> **The task**
From the records below, find each line with the string "Amino" and copy it.

(Records from a data source)

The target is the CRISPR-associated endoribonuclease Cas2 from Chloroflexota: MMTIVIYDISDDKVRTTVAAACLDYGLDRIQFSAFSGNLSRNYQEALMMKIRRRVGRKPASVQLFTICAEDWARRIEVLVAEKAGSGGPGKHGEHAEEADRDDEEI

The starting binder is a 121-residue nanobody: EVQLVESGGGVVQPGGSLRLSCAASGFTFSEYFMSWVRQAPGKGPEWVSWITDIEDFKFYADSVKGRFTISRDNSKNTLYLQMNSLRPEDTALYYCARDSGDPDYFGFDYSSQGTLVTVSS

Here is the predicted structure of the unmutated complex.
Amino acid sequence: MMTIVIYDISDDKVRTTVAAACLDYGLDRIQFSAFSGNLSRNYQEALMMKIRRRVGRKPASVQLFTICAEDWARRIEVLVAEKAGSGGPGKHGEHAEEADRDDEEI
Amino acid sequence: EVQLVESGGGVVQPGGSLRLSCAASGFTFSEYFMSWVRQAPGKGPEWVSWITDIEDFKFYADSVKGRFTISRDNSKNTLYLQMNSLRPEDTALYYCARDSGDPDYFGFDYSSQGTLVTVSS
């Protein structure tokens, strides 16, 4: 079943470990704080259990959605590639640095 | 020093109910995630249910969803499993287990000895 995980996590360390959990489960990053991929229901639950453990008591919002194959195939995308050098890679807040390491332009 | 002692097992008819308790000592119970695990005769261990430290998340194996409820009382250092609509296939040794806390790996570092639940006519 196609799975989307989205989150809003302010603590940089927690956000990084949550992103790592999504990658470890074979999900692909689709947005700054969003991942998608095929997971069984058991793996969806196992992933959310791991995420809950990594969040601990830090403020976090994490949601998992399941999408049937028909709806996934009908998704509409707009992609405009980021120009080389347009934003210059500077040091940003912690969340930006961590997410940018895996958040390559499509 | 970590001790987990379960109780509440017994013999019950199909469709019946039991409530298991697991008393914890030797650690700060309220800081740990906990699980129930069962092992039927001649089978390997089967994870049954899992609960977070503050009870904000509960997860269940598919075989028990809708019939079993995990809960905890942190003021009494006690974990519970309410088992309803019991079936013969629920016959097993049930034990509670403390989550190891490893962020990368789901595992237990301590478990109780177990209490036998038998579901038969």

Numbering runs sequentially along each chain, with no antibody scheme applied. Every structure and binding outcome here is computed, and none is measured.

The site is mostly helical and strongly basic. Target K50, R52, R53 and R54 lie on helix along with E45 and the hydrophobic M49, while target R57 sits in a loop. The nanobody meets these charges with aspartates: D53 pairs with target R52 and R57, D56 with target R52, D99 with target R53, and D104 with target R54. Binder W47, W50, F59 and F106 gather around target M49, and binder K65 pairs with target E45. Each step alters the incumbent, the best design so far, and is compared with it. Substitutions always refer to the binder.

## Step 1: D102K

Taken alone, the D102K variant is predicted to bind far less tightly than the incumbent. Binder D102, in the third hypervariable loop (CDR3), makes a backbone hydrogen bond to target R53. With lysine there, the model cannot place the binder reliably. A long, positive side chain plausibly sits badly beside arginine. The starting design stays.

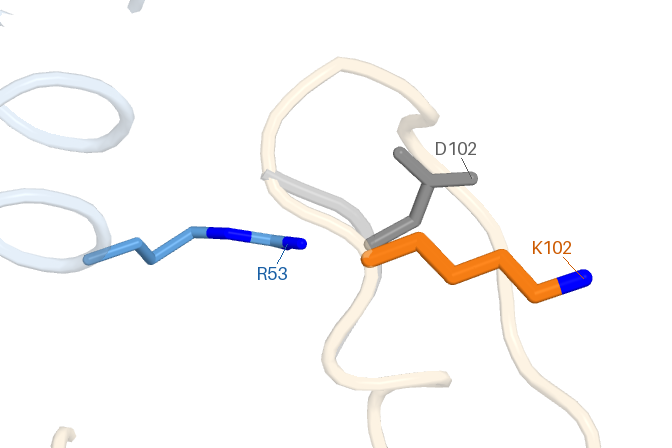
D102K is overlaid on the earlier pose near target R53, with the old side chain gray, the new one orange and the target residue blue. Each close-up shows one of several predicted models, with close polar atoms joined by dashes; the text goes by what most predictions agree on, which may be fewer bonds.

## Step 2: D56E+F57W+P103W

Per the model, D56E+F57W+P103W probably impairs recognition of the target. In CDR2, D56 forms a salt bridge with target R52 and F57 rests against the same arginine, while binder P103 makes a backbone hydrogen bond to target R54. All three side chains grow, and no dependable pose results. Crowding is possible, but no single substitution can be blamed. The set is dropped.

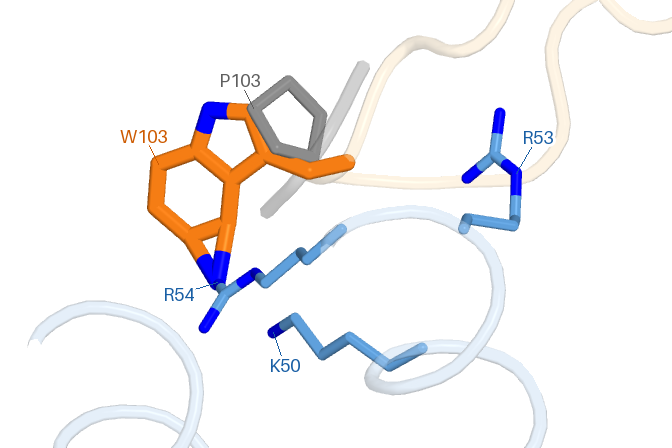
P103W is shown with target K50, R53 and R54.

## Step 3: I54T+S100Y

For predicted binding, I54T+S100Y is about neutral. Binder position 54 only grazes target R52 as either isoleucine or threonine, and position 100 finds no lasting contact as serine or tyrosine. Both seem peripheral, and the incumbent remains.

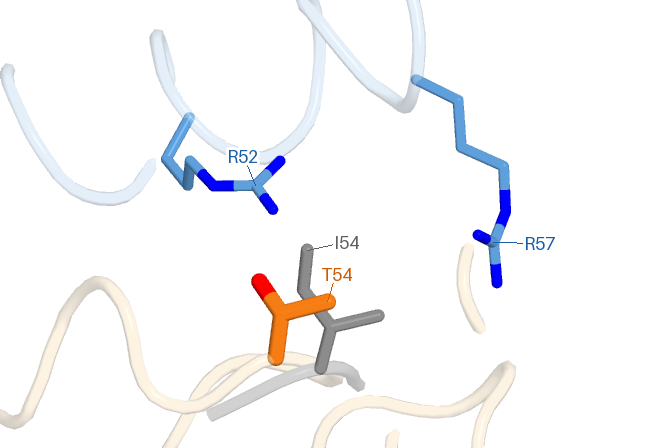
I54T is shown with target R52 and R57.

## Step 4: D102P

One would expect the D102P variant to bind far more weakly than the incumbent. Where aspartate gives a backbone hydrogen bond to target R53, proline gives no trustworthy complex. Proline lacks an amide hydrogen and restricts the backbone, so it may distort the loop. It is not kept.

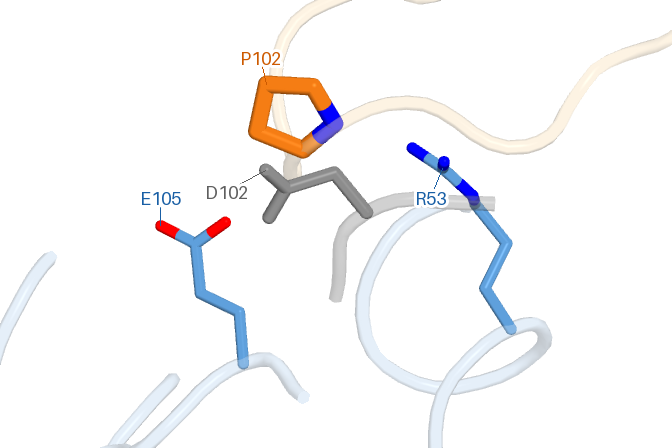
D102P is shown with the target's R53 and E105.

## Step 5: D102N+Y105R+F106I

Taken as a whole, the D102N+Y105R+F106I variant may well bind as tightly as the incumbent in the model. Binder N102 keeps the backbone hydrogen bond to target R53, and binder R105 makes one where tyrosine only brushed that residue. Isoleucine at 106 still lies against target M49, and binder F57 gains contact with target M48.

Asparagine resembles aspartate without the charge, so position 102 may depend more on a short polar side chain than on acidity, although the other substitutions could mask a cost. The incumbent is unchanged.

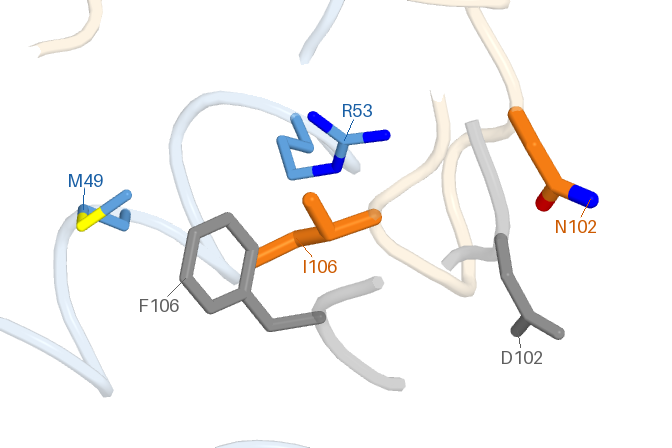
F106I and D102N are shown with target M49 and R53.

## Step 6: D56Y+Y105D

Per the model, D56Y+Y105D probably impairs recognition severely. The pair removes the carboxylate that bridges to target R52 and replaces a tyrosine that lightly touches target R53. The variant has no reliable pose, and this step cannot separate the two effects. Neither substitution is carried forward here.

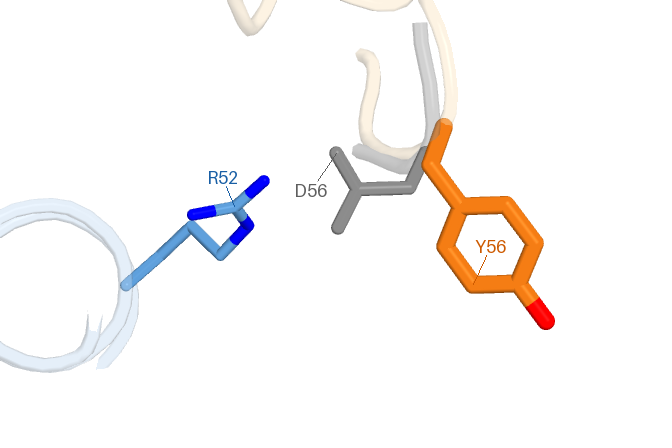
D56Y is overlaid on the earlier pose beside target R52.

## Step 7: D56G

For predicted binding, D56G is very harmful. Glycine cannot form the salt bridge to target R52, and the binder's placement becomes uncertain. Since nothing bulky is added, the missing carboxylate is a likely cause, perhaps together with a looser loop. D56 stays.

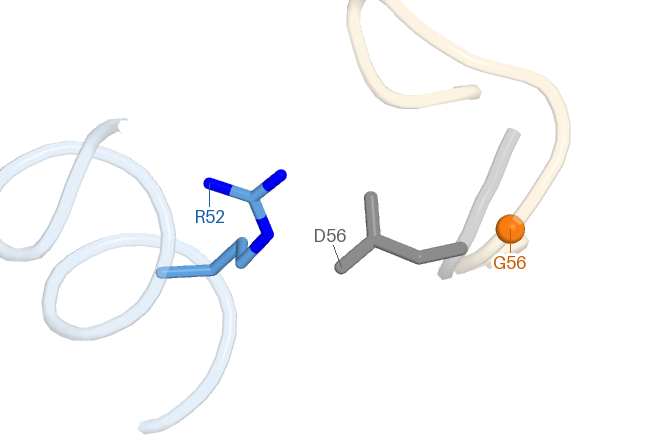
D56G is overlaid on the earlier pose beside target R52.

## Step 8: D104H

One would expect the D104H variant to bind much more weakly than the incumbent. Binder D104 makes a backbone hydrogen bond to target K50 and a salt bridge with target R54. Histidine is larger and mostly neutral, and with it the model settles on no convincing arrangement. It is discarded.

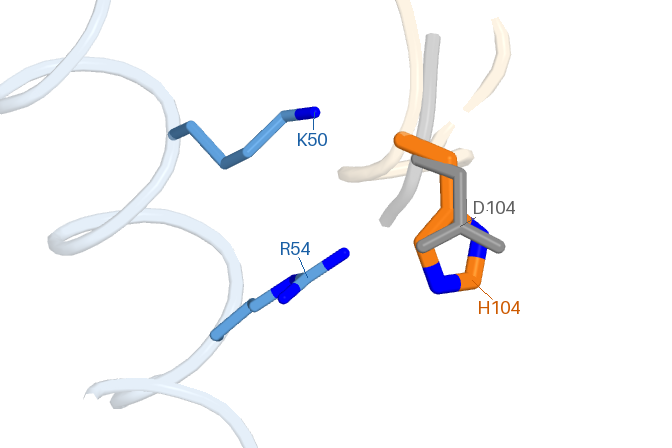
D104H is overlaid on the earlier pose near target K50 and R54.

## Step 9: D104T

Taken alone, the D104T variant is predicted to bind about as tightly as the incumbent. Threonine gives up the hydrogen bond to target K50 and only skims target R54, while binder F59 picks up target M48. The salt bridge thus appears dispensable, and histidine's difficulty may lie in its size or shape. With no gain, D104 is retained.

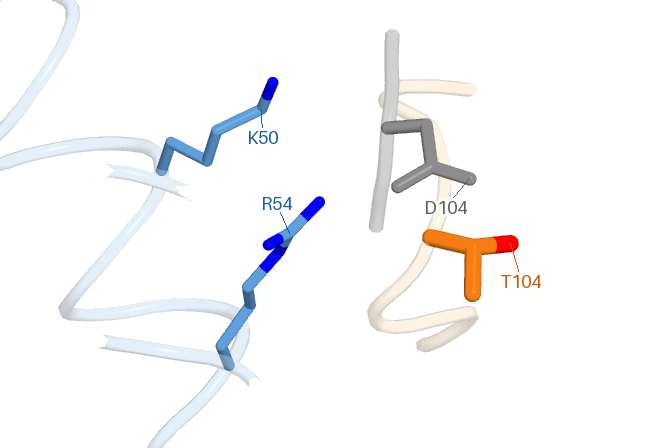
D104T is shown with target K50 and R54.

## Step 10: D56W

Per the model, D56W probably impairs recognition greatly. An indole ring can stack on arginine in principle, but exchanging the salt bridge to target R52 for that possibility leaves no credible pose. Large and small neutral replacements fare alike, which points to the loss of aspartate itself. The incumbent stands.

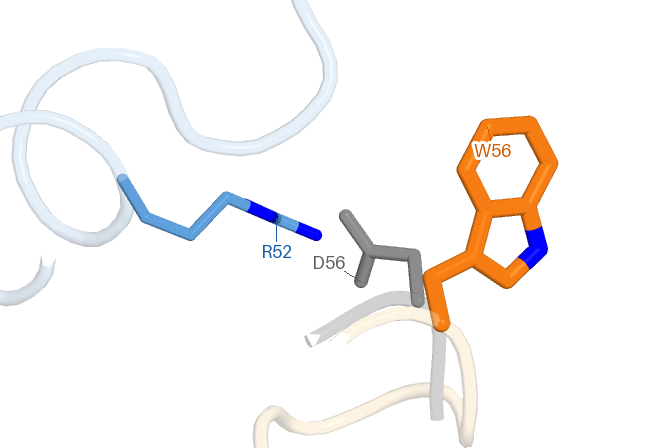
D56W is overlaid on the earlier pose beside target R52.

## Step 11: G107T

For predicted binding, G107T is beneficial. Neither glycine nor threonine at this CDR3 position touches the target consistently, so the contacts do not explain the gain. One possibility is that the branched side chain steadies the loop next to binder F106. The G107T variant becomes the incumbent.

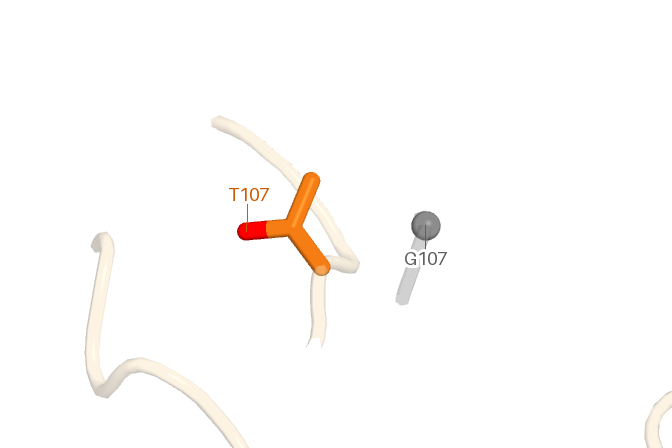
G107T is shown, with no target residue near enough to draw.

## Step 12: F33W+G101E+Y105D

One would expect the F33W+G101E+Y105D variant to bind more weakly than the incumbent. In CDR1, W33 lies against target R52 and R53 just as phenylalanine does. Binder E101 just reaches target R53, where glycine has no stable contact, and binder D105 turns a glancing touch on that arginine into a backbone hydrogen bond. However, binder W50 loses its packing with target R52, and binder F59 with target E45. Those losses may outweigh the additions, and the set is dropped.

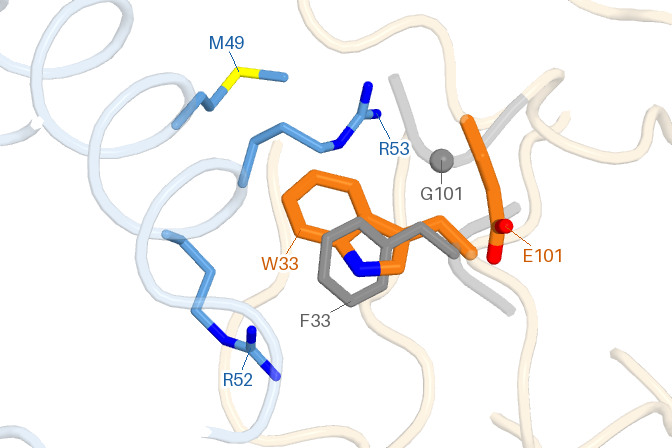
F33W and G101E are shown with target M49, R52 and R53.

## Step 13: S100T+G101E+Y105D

> **Answer**
Amino acid sequence: MMTIVIYDISDDKVRTTVAAACLDYGLDRIQFSAFSGNLSRNYQEALMMKIRRRVGRKPASVQLFTICAEDWARRIEVLVAEKAGSGGPGKHGEHAEEADRDDEEI
Amino acid sequence: EVQLVESGGGVVQPGGSLRLSCAASGFTFSEYFMSWVRQAPGKGPEWVSWITDIEDFKFYADSVKGRFTISRDNSKNTLYLQMNSLRPEDTALYYCARDSGDPDYFGFDYSSQGTLVTVSS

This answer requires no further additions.